Hell hath no fury as a 20th-round pick scorned (2016 draft). Something to prove: It’s the marching orders so many athletes use. Into this attitude, mix the health protocols: temperature testing, game preparation, behavior. There’s no handshaking, spitting seeds, gum or saliva. No slapping of hands, or patting on shoulders or butts. Can’t throw a wristband or a baseball into the stands. No autographs permitted.

Of all the major sports, baseball is dramatically the most social. Crammed into a dugout with drinking fountains, phones to the bullpen, buckets of seeds at the ready along with gum, players gather to high-five a player who hit a home run, made a fielding play or pitched a strong inning and railings to catch fielders leaping for a foul pop-up, the sport has not just encouraged contact ― it demands it. They gather pre- and postgame is the clubhouse, a sign of true fraternity.

To all that add this:

“The nose swab felt like they were tickling my eyeballs,” Bender said.

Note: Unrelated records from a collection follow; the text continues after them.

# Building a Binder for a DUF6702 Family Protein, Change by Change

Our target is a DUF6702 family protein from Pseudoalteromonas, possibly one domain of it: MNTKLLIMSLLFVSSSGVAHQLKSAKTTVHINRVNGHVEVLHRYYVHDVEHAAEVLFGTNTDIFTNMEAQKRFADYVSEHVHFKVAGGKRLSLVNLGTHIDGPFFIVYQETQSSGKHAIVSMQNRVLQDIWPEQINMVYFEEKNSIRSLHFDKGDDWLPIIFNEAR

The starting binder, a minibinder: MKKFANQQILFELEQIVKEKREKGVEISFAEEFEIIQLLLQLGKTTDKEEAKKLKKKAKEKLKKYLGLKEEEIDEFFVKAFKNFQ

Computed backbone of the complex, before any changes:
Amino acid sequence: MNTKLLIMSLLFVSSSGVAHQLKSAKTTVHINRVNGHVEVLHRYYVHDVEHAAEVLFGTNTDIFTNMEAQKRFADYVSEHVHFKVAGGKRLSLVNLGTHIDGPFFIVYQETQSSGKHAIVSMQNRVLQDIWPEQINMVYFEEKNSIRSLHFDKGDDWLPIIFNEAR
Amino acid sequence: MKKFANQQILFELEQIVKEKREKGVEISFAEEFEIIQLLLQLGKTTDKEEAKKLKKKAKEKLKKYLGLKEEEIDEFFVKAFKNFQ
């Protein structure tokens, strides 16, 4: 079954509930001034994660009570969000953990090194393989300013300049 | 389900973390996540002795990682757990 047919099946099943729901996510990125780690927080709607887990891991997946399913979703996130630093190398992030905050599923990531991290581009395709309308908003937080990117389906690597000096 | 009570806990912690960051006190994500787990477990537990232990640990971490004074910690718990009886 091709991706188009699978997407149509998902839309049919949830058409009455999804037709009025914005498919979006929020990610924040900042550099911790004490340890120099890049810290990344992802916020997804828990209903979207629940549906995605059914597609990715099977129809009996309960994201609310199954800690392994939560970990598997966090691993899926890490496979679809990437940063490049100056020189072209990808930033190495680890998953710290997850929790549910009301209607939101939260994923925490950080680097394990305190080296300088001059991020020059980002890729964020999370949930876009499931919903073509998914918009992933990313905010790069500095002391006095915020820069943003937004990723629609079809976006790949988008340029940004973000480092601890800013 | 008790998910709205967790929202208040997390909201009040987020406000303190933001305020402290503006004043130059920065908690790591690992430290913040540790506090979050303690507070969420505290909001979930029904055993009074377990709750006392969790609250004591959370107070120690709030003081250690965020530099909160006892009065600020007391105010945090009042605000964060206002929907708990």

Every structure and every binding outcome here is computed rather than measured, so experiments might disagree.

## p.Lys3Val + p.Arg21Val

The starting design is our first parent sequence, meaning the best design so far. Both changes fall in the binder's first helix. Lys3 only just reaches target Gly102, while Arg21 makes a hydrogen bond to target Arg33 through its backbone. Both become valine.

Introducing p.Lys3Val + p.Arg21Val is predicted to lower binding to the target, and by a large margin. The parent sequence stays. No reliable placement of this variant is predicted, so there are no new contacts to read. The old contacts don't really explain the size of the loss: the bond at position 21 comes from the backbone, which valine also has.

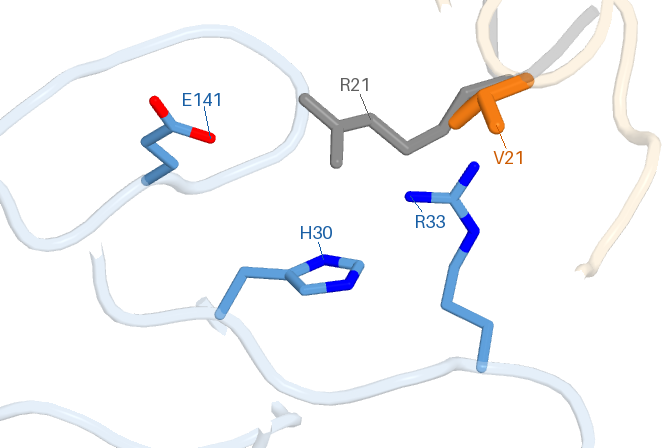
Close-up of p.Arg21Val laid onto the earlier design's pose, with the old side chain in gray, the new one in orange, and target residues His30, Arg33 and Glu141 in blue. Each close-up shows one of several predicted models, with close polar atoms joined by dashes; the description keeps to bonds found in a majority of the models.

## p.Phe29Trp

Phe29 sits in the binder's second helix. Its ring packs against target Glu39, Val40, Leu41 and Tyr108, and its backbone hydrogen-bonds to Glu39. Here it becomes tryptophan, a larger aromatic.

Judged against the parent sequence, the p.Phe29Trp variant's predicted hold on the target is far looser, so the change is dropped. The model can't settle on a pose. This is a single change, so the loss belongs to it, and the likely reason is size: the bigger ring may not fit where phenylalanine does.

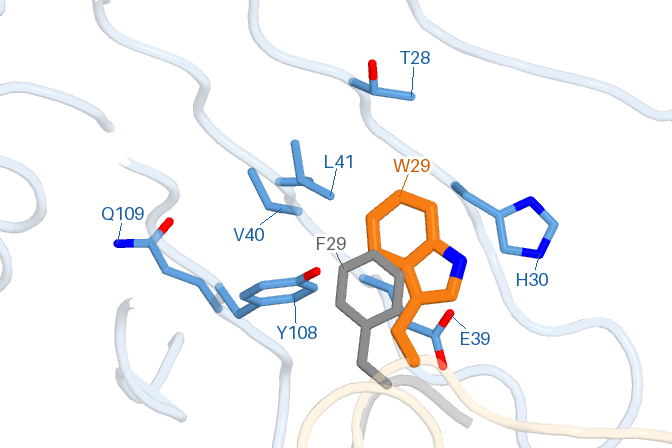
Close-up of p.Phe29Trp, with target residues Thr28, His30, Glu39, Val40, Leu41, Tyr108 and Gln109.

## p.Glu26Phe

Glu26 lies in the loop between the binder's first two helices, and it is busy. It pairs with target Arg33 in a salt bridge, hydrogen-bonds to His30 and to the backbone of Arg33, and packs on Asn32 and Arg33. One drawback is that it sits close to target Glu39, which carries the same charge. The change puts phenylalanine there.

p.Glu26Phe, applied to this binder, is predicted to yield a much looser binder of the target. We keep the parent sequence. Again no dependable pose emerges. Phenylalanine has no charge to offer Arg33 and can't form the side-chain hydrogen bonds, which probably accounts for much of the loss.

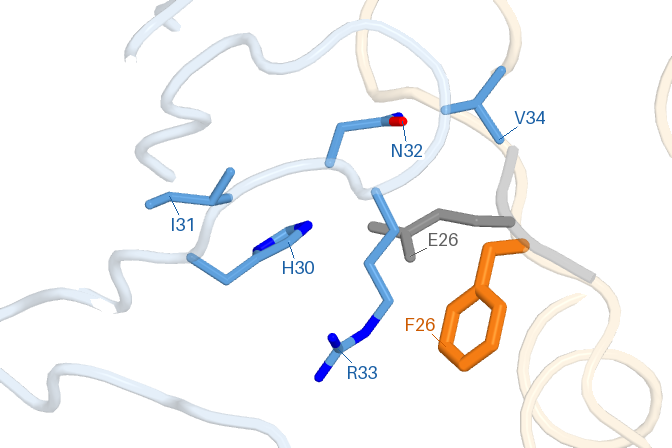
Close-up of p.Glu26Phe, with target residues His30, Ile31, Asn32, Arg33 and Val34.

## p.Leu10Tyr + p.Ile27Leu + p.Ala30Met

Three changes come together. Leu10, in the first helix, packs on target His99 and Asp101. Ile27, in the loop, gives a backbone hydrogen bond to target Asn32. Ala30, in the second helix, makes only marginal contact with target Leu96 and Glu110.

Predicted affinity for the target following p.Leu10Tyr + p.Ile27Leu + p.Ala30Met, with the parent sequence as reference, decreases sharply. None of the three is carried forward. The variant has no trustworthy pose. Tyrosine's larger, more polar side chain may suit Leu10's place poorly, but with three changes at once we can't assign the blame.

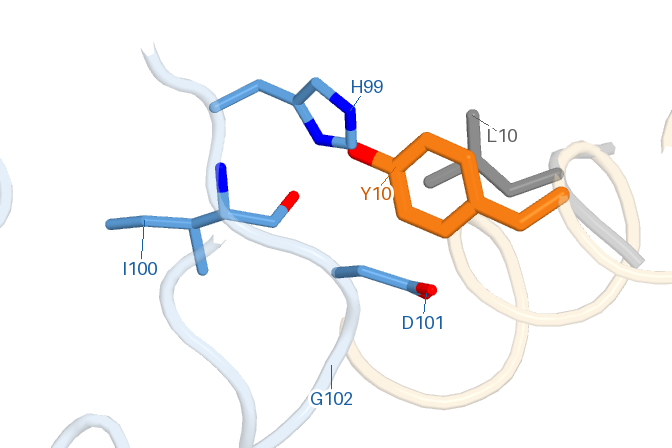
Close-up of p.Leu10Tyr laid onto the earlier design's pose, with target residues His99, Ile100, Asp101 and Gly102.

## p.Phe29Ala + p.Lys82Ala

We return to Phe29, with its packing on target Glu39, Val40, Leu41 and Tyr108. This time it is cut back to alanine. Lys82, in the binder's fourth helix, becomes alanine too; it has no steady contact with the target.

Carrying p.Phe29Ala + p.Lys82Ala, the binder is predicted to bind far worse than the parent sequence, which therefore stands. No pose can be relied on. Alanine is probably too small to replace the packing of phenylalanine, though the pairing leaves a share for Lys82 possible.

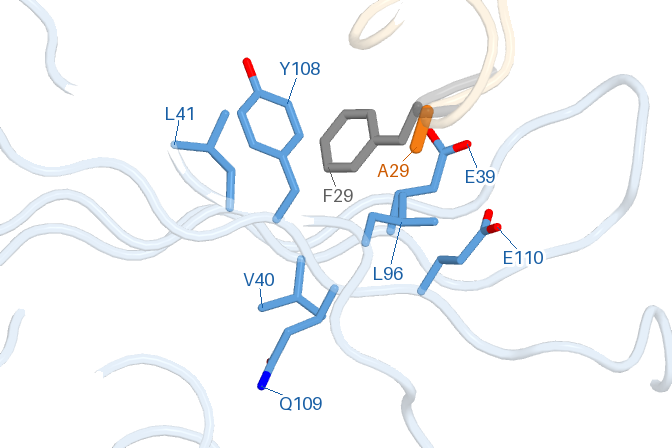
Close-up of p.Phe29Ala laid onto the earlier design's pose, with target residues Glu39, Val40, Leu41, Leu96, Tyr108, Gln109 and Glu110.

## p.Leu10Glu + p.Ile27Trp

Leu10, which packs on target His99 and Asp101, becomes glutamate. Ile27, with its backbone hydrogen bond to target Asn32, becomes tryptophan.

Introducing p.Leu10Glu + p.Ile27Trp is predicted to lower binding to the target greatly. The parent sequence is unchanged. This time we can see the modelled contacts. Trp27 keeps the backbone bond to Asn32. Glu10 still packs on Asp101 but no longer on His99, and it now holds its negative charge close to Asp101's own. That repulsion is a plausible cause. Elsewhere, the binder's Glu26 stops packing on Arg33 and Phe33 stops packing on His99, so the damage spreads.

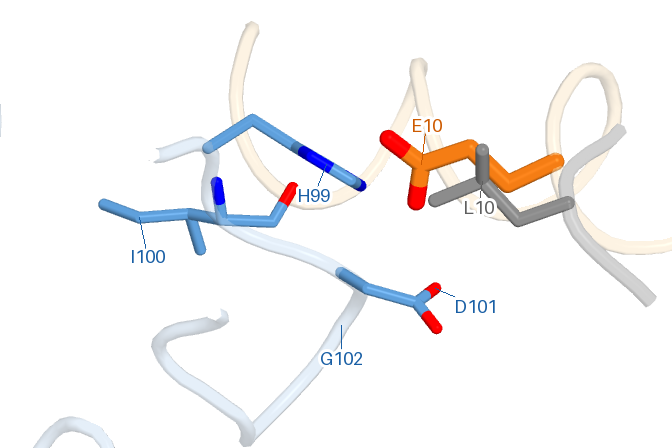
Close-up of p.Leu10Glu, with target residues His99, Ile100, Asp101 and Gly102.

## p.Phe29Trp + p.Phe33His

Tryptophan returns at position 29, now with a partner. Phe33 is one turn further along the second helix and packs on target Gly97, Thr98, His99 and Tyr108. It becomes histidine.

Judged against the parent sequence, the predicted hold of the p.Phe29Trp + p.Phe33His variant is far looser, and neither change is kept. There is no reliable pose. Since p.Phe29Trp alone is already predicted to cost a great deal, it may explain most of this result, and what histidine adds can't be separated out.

If a player tests positive, the player doesn’t return to the home of his host family. The Brewers have arranged for a special quarantine hotel for the player to be sequestered for 10-12 days. It doesn’t take a NASA mathematician to figure out if four or five players on the same team test positive, the independent-league experience will be a distant memory.

Does Bender dwell on the dark side? It’s his option of course, but he sees the glass as half-full rather than half-empty. He sees his baseball life as a rich experience, from the competitive fires stoked by Damon Neidlinger at SRJC, to being reminded to have fun at a game by Joey Gomes, to being encouraged by Maytorena. He has played for teams in Illinois, North Carolina, Iowa, Mississippi, Wisconsin and Kentucky.

“If I was to ever drive across the country,” Bender said, “and need a place to stay, I could always find someone I knew.”

Bender has been on the classic minor league bus rides, one that lasted 13 hours. He is making $1,400 a month, pre-tax. He is playing for the Milkmen but he easily could be playing for the Barn Owls, Burrows, Cheesers, Cow Tippers, Crop Dusters, War Pigs, Farmhands or Haymakers. These were all nicknames under consideration.

Bender already has been a Blue Rock (whatever that is) and an Explorer, Rattler, Mudcat and Shocker.

He is playing at a stadium near “The Wheel and Sprocket,” which is right across the street for “Mister Car Wash.”

Imagine if Bender missed all that because he had on blinders. If he only saw baseball. If everything else was in small print.

“I’m definitely lucky,” said Bender, a statement not everyone in America can make right now.